The image is processed by a Raspberry Pi, where a Python program extracts a small portion of the frame and moves this cropped region left and right. Whenever it reaches the boundary of the capture range, it reverses direction, creating an endless oscillating motion.
The projected image is therefore not the entire camera feed but this “cropped and constantly shifting” window, producing the illusion that the camera itself is panning horizontally.
The piece employs a counteraction between physical motion and digital manipulation: the backdrop moves in real space, but the digital system neutralizes this motion so that the background appears still. When the viewer stands in front of the projection, the motion transfers onto their own image, creating a disjunction between bodily sense and visual perception—a drifting, unstable spatial experience. It resembles the moment on a metro train when the train on the opposite track starts moving and you momentarily feel your own train is moving instead.
When the moving crop hits its boundary and reverses direction, its speed becomes opposite to that of the backdrop, producing a sensation of acceleration. The viewer’s appearance in the frame then acquires a pseudo-depth similar to side-scrolling 2D games such as Super Mario, where background and foreground move at different speeds to create layered spatiality.

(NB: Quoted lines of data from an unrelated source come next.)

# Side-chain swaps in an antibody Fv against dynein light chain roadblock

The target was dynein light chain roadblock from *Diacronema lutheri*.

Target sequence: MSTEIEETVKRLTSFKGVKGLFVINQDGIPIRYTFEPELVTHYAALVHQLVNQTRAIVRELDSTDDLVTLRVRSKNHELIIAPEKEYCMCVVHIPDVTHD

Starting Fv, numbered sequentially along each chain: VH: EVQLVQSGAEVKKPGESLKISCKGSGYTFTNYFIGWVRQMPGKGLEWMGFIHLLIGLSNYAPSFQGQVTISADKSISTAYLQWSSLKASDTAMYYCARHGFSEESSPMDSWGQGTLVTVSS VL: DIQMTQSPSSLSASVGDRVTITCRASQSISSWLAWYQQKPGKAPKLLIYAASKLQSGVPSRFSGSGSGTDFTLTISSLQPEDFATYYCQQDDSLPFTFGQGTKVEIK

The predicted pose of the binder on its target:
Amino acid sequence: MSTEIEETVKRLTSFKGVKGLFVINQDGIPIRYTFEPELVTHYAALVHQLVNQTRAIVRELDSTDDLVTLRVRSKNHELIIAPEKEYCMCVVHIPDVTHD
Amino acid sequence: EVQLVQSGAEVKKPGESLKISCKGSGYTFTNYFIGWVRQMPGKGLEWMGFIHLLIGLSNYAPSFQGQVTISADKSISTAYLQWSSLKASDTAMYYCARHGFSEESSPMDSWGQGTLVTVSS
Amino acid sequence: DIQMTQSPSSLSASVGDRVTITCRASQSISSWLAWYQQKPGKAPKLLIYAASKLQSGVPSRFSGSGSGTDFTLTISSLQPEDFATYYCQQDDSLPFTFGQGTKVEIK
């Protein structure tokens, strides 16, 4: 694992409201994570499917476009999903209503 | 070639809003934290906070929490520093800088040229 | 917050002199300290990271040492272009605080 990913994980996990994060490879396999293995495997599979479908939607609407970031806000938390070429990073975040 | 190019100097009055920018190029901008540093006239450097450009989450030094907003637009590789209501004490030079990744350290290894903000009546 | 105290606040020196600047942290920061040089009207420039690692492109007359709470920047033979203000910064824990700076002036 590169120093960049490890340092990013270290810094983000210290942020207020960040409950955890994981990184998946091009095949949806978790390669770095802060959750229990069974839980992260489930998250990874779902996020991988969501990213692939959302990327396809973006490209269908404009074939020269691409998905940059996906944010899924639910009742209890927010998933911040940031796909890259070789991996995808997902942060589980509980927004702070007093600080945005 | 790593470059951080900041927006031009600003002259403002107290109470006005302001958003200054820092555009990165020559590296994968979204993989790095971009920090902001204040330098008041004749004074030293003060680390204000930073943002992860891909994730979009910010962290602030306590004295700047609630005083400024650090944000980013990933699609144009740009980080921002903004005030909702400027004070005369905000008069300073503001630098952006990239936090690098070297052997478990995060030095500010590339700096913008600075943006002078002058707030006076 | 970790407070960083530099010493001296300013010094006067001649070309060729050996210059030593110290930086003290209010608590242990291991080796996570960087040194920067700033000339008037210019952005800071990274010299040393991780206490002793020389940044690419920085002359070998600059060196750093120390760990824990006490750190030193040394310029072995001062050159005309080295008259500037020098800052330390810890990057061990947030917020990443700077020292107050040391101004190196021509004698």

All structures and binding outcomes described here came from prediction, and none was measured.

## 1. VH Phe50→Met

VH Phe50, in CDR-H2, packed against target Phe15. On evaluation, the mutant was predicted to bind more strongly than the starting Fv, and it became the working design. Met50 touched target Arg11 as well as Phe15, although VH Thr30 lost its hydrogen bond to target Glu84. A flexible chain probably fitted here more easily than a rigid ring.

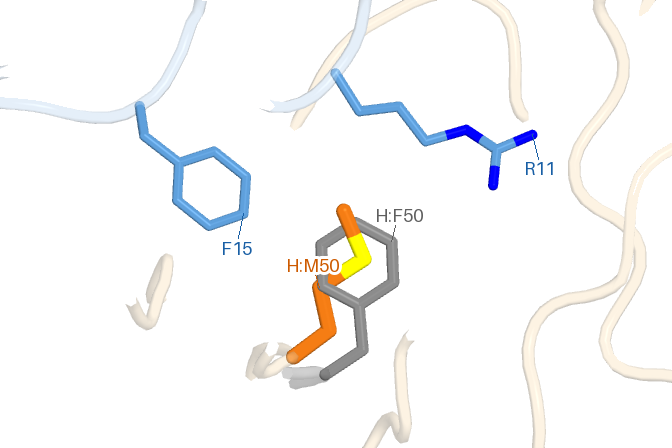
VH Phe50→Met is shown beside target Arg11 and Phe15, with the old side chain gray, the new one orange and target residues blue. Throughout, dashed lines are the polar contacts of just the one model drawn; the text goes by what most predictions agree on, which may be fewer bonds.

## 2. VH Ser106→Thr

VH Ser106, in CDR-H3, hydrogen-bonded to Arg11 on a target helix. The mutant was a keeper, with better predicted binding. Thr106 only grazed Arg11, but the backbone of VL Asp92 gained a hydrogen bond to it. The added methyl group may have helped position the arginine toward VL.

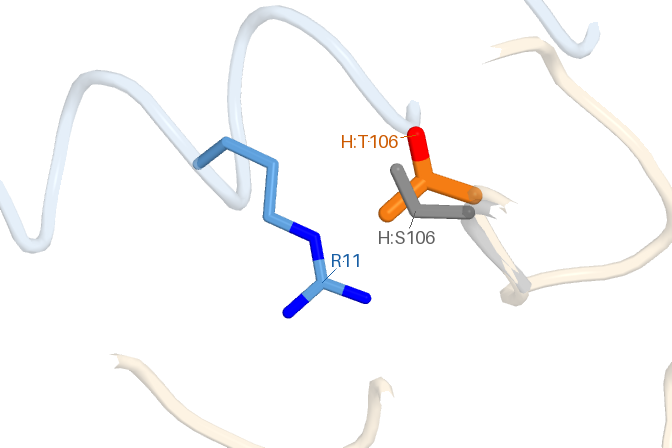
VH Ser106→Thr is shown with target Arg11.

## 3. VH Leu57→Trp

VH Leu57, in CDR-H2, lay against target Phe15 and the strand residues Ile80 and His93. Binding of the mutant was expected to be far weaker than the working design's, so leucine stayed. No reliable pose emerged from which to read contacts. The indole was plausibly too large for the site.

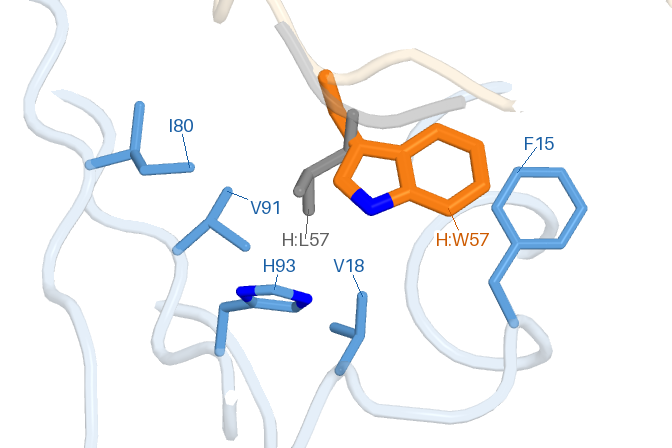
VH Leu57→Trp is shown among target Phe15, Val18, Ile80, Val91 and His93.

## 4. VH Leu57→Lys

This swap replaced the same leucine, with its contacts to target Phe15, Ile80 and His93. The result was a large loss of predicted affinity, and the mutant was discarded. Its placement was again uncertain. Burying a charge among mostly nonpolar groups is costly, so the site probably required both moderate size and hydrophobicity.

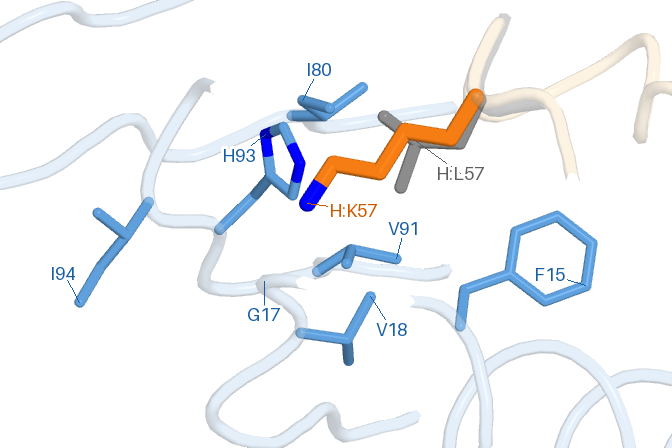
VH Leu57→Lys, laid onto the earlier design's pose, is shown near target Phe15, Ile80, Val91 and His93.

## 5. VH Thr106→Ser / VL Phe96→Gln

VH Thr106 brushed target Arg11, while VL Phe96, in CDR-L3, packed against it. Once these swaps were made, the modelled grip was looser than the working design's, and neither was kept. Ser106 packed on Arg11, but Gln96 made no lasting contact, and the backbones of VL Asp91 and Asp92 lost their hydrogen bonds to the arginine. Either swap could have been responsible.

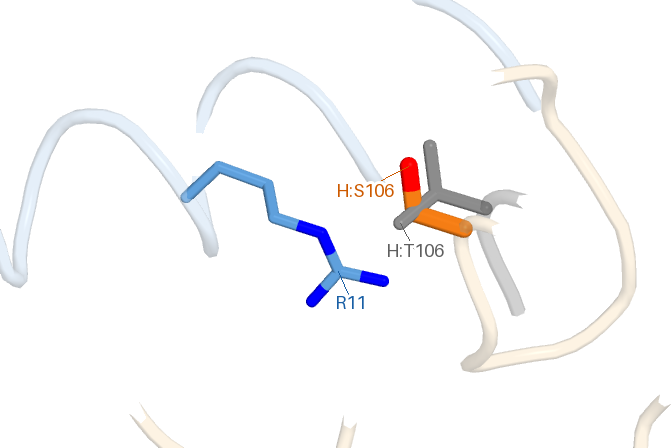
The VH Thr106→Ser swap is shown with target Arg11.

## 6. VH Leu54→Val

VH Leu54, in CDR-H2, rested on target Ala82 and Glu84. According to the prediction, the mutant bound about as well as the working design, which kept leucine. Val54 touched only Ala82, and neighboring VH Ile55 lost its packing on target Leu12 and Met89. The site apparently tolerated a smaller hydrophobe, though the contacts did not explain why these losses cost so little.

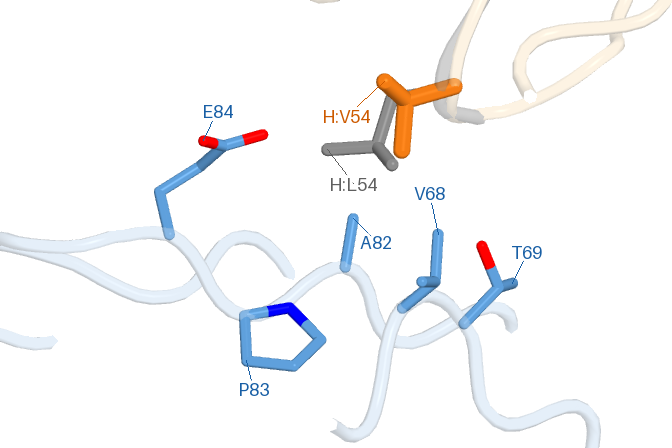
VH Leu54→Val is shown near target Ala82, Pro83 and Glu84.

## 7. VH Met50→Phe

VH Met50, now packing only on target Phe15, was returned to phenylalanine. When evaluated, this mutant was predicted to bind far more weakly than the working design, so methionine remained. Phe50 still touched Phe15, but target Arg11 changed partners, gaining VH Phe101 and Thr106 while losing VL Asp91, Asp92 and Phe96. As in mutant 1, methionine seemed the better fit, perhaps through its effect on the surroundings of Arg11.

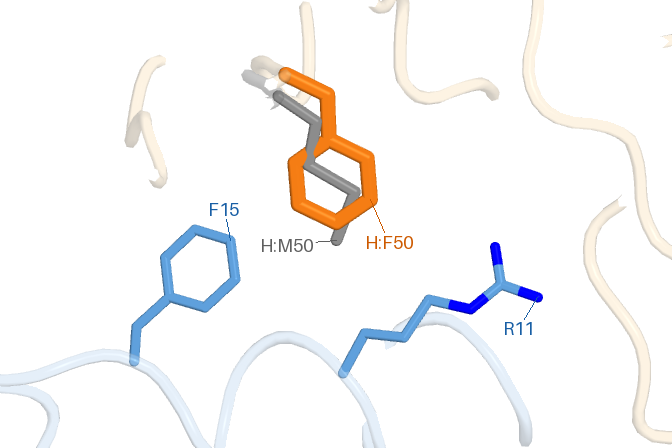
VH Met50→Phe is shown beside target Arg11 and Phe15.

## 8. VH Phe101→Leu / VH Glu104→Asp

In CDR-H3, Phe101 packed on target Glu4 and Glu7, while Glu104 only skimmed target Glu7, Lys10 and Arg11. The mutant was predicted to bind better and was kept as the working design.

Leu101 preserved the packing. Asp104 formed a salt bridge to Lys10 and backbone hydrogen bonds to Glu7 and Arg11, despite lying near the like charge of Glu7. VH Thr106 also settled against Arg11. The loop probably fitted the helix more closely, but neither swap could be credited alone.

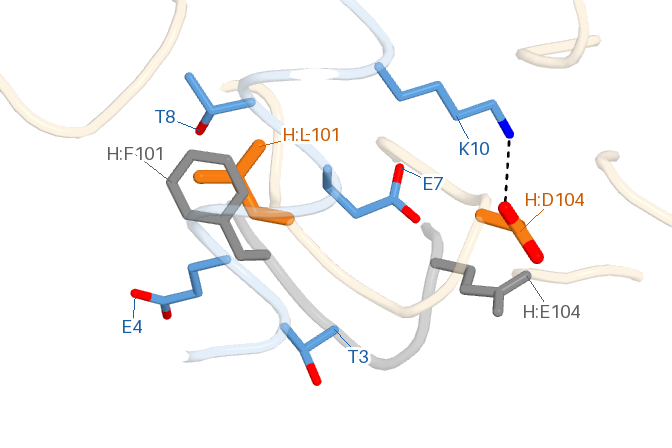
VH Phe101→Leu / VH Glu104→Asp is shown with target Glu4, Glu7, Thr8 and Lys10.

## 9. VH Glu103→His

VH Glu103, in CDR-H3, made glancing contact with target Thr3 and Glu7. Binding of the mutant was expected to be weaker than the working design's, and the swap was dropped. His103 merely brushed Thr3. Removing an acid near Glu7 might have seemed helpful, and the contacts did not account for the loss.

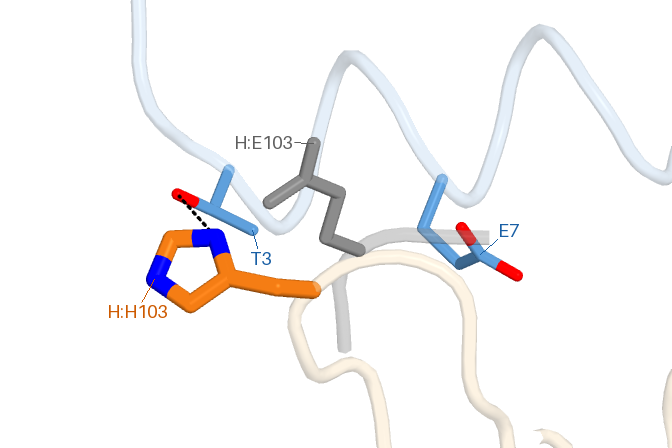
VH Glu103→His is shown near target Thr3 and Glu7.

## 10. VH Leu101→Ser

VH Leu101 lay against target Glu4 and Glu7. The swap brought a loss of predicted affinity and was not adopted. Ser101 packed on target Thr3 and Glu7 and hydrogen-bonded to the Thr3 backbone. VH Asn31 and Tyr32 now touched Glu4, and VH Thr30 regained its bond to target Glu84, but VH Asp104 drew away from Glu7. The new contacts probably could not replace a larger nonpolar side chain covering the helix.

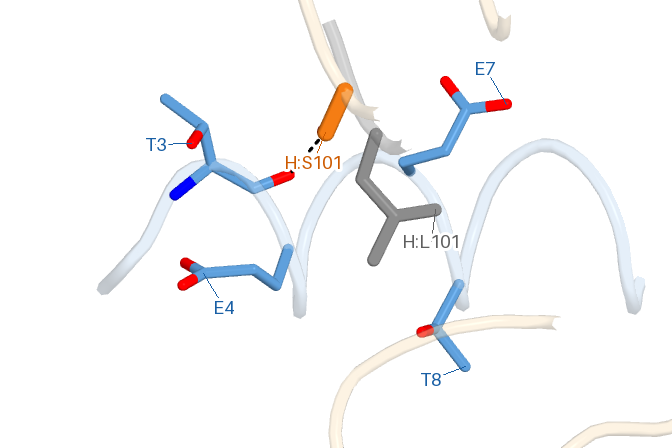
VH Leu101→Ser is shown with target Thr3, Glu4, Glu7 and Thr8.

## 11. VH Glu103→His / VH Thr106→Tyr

Through this constructed motion, the piece generates a felt sense of the body moving through a field; conversely, if the viewer moves in the same direction as the cropped region, the field seems to extend further outward.
The title Panorama responds directly to my earlier work Point (of view) (2020), in which I removed the notion of a “frame”, allowing a single point of light to expand outward into a landscape-like volume.
In Panorama, I reverse the gesture: I call the frame back, generating space and bodily sensation within a limited window. This becomes a way of re-examining the traditional East Asian concept of borrowing scenery (jie jing)—capturing the infinite within the finite—through a digital and new-media lens.